莊健只得轉頭望著王老爺子:「可是,我年紀太輕了……」
「你嫌我家閨女比你大?」王老爺子問道。他已經徹底看清了眼前這個年輕人的脾氣,與其他的兵痞絕對不同。莊健講理是一定的,而且不會仗勢欺負人,脾氣好的要命,把閨女交給這樣的人,放心啊。而且,正因為莊健的脾氣好,王老爺子才敢這麼大著膽子,與莊健說硬話。
「不是不是。

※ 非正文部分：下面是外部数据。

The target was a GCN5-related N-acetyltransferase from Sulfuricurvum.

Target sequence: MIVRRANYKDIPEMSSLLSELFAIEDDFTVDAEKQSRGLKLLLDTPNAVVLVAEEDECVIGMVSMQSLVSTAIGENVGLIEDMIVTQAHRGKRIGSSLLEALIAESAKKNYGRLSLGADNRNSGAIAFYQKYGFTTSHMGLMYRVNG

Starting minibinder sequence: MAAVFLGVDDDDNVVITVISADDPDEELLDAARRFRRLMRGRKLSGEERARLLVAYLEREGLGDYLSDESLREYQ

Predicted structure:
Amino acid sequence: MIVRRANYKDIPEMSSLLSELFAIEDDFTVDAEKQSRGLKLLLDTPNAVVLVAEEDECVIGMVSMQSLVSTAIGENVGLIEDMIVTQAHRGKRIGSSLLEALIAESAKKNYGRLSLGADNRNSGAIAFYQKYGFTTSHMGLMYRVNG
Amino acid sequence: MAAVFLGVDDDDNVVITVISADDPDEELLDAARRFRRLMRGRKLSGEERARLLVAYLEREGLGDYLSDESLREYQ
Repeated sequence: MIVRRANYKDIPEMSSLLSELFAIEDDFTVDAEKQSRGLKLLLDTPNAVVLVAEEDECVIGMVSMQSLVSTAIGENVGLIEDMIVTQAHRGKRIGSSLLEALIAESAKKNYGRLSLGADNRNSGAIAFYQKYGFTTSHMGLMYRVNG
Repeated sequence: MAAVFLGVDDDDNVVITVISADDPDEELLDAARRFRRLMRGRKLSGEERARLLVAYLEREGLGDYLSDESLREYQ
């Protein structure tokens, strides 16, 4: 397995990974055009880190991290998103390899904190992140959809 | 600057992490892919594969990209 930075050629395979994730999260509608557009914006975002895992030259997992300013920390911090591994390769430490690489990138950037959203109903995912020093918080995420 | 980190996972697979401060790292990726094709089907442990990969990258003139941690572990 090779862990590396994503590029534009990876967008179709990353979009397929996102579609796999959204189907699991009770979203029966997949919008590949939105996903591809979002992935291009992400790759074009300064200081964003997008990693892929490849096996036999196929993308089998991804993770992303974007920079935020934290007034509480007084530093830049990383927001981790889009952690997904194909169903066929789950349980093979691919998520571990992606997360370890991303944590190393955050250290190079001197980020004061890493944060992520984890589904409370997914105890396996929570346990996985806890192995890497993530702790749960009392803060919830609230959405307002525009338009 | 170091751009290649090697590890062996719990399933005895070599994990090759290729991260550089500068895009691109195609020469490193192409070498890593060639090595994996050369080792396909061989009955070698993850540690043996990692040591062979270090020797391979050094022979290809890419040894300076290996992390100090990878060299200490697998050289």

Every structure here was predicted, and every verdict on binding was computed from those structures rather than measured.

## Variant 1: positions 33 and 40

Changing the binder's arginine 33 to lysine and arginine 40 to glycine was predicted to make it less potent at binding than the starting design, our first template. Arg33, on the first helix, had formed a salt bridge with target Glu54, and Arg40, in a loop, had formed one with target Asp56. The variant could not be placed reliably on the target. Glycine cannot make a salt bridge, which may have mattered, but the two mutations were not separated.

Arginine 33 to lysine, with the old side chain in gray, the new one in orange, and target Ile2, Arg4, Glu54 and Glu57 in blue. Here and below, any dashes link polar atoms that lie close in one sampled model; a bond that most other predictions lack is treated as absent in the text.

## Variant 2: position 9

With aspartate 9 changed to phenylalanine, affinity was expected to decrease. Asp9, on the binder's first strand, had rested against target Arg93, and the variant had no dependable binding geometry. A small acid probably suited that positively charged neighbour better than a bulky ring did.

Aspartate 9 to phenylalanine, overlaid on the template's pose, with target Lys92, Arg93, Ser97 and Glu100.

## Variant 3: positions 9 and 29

」莊健趕忙否認,「我怕我年輕不懂事……」
「其實比你大有比你大的好處。」王老爺子徹底撕下臉面說道:「女大三,抱金磚!」
莊健咧著嘴聽著,這也算理由啊。
「而且,你想想你對我閨女做過的好事!」王老爺子低聲說:「我閨女還能嫁給別的人嗎?」
「我咋了?」莊健問。
「你壞了我閨女的青白!」王老爺子擺出一副咬牙切齒的表情。
「什麼時候?」莊健也傻了,我真的對王麗琴做過什麼嗎?
「就是那天!」王老爺子說:「在北票城外!」
「北票……」莊健仔細回憶著。
「對!」王老爺子惡狠狠的道:「姑娘家的胸脯子,是你一個大男人能看的嗎?是你一個大男人能摸的嗎?」
「我……」莊健想起來了,幹掉那土匪以後,王麗琴胸前露出的那兩隻跳動的小白兔。自己在抱住王麗琴的時候,即使隔著自己的厚棉襖,也清晰的感覺到,胸前那醉人的柔軟。而後,在為王麗琴包紮傷口的時候,自己還親手扯開了她的衣服,她的那兩隻小白兔,即使是在那樣緊急的情況下,依然明晃晃的,讓莊健的眼睛發花。
這次莊健再也說不出任何話來了。雖然是為了救她的命,可是,這個時代,與後世絕對不一樣的。好人家的閨女,連手抖絕對不能讓男人碰的,更何況,是女孩子的胸部?自己不但看過了,甚至還用手碰到過。
無話可說的莊健仰頭灌下一杯酒,紅著眼睛呆呆坐在那裡。他並不是絕對王麗琴有什麼不好,正像張副官說的,模樣也俊,還有文化。只不過,在他的心裡,不用說談戀愛了,兩個人甚至還沒正經聊過天,這就談婚論嫁了,實在是太快了,快到他幾乎都無法接受。